| Work to be completed |
Only lines containing the string "changes" belong in the answer; find them in the records and copy them.

| Recorded information |
-=-=-

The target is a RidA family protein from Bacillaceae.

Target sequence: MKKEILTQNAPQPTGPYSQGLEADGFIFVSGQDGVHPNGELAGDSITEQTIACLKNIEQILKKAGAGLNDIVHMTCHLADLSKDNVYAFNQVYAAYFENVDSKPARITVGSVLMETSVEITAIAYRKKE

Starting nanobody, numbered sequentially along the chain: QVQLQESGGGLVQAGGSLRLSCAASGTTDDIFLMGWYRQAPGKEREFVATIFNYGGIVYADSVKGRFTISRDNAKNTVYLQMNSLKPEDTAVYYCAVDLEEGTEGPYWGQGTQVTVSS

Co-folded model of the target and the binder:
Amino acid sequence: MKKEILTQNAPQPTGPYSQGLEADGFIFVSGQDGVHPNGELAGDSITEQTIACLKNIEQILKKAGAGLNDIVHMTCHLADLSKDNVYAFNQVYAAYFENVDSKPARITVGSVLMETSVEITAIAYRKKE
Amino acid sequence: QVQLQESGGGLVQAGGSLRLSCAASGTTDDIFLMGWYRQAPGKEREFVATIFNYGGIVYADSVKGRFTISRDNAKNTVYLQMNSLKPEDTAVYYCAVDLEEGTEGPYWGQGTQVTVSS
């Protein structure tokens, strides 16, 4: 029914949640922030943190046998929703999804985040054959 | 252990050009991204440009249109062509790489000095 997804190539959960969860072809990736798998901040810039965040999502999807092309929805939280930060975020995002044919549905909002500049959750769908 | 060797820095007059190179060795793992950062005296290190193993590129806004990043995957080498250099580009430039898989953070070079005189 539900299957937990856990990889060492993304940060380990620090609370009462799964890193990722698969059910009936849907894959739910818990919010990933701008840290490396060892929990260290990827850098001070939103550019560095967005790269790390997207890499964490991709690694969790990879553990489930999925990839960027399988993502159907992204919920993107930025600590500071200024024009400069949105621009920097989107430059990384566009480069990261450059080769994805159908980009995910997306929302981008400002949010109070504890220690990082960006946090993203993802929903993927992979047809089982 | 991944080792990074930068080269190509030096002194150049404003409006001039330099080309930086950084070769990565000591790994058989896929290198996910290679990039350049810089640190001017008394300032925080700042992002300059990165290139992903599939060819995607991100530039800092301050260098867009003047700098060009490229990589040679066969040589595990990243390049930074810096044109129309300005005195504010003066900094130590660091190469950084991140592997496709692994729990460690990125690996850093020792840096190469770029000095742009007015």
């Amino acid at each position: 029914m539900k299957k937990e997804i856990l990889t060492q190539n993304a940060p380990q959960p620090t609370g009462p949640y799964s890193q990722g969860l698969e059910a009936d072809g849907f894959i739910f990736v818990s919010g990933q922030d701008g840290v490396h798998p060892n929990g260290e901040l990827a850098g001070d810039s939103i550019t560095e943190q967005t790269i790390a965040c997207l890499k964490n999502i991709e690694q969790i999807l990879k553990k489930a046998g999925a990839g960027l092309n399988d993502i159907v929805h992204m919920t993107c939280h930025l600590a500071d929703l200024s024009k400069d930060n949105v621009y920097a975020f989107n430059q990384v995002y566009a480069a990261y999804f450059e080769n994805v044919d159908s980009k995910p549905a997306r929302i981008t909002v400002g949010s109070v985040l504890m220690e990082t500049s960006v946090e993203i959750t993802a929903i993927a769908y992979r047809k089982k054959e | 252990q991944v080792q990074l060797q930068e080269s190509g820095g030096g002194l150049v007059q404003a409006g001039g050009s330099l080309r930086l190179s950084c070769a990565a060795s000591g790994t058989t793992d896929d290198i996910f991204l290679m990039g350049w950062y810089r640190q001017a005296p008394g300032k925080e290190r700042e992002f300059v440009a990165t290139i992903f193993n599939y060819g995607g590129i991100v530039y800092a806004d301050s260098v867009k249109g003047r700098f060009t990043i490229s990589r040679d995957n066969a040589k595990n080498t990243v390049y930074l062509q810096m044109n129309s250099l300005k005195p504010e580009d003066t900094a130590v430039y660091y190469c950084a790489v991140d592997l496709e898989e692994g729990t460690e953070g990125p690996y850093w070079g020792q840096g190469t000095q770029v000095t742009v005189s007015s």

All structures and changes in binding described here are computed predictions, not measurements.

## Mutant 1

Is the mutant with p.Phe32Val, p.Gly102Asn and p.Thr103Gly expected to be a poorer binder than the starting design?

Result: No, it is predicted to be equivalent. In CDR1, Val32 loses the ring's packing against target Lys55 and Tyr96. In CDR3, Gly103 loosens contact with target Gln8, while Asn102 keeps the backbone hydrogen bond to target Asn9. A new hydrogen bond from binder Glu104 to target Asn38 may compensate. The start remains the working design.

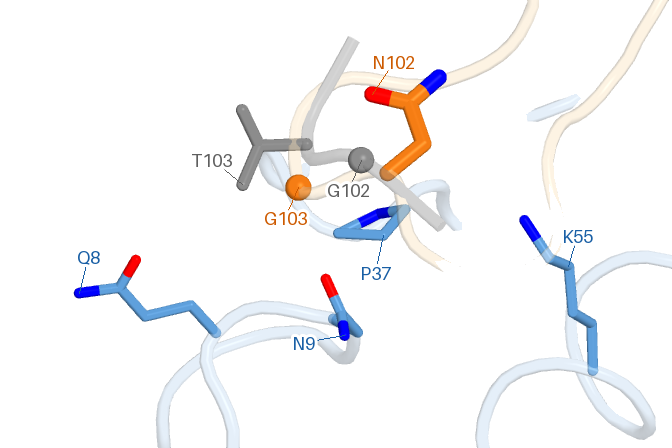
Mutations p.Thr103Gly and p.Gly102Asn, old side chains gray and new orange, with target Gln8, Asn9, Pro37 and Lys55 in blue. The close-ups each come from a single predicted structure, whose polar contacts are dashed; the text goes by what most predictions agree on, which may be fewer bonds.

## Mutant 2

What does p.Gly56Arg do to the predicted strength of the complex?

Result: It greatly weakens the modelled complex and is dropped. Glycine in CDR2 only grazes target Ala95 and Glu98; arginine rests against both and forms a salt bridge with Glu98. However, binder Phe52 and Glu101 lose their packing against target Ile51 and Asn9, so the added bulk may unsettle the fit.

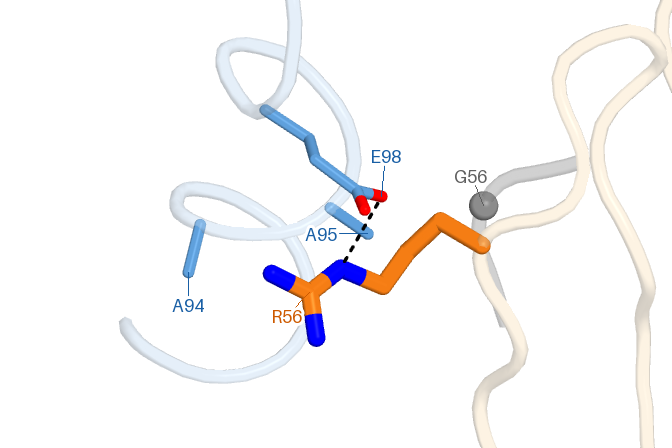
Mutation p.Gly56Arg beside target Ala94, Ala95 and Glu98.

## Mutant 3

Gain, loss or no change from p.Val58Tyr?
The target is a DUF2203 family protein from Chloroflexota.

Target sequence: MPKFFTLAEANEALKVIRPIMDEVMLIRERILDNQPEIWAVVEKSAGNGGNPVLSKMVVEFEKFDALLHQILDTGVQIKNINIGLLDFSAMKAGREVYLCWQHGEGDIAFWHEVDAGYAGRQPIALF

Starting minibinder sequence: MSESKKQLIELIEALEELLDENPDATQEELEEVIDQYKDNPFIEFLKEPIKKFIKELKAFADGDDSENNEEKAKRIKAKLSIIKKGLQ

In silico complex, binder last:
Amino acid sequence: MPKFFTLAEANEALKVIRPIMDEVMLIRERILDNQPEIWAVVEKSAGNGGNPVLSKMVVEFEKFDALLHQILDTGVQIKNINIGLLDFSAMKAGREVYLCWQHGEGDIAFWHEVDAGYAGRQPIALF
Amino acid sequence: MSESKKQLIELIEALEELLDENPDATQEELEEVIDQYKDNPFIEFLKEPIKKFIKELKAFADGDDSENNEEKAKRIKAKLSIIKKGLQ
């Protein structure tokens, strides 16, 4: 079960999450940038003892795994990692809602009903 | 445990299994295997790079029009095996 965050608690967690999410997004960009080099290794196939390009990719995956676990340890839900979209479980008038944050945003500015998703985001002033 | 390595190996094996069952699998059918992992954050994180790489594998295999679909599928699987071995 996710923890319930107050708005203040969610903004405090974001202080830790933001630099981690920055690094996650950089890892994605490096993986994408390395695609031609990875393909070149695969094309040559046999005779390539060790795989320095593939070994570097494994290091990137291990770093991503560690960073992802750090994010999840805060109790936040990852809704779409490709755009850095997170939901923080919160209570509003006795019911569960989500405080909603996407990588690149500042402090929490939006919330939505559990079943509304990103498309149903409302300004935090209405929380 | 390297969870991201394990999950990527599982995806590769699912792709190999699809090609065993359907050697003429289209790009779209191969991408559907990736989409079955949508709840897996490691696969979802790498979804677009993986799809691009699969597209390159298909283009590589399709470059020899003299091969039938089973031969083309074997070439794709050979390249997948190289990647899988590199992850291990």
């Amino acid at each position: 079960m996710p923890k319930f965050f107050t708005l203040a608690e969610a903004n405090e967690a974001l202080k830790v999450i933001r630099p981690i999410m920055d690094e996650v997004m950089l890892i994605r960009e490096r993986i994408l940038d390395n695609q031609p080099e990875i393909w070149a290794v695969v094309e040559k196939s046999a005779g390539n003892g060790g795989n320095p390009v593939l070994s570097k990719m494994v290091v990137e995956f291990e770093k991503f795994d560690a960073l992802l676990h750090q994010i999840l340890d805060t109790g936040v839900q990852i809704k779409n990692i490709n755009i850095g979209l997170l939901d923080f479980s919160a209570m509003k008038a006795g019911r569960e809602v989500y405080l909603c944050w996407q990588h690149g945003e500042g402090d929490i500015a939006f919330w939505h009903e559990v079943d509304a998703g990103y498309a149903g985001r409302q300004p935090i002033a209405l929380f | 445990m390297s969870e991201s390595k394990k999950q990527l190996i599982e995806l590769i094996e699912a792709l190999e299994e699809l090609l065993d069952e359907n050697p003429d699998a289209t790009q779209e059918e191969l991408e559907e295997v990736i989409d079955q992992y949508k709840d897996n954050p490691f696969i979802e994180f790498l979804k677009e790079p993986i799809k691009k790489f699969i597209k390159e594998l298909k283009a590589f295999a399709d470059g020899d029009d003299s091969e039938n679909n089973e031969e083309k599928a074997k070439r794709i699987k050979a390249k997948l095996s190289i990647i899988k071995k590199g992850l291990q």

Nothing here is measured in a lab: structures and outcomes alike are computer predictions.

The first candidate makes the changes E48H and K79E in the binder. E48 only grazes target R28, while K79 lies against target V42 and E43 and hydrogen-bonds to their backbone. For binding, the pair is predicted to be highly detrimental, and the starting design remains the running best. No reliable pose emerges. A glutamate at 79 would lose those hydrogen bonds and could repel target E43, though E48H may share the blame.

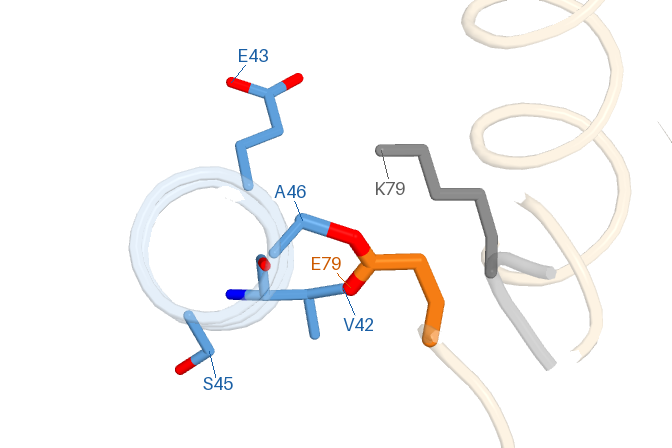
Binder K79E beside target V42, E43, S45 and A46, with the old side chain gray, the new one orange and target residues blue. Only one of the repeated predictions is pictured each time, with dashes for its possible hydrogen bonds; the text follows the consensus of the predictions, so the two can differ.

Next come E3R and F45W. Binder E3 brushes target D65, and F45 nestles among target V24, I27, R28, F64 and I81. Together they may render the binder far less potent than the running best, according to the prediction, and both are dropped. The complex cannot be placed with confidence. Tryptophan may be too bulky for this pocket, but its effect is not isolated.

-=-=-

| Solution for this task |
All structures and changes in binding described here are computed predictions, not measurements.
The first candidate makes the changes E48H and K79E in the binder. E48 only grazes target R28, while K79 lies against target V42 and E43 and hydrogen-bonds to their backbone. For binding, the pair is predicted to be highly detrimental, and the starting design remains the running best. No reliable pose emerges. A glutamate at 79 would lose those hydrogen bonds and could repel target E43, though E48H may share the blame.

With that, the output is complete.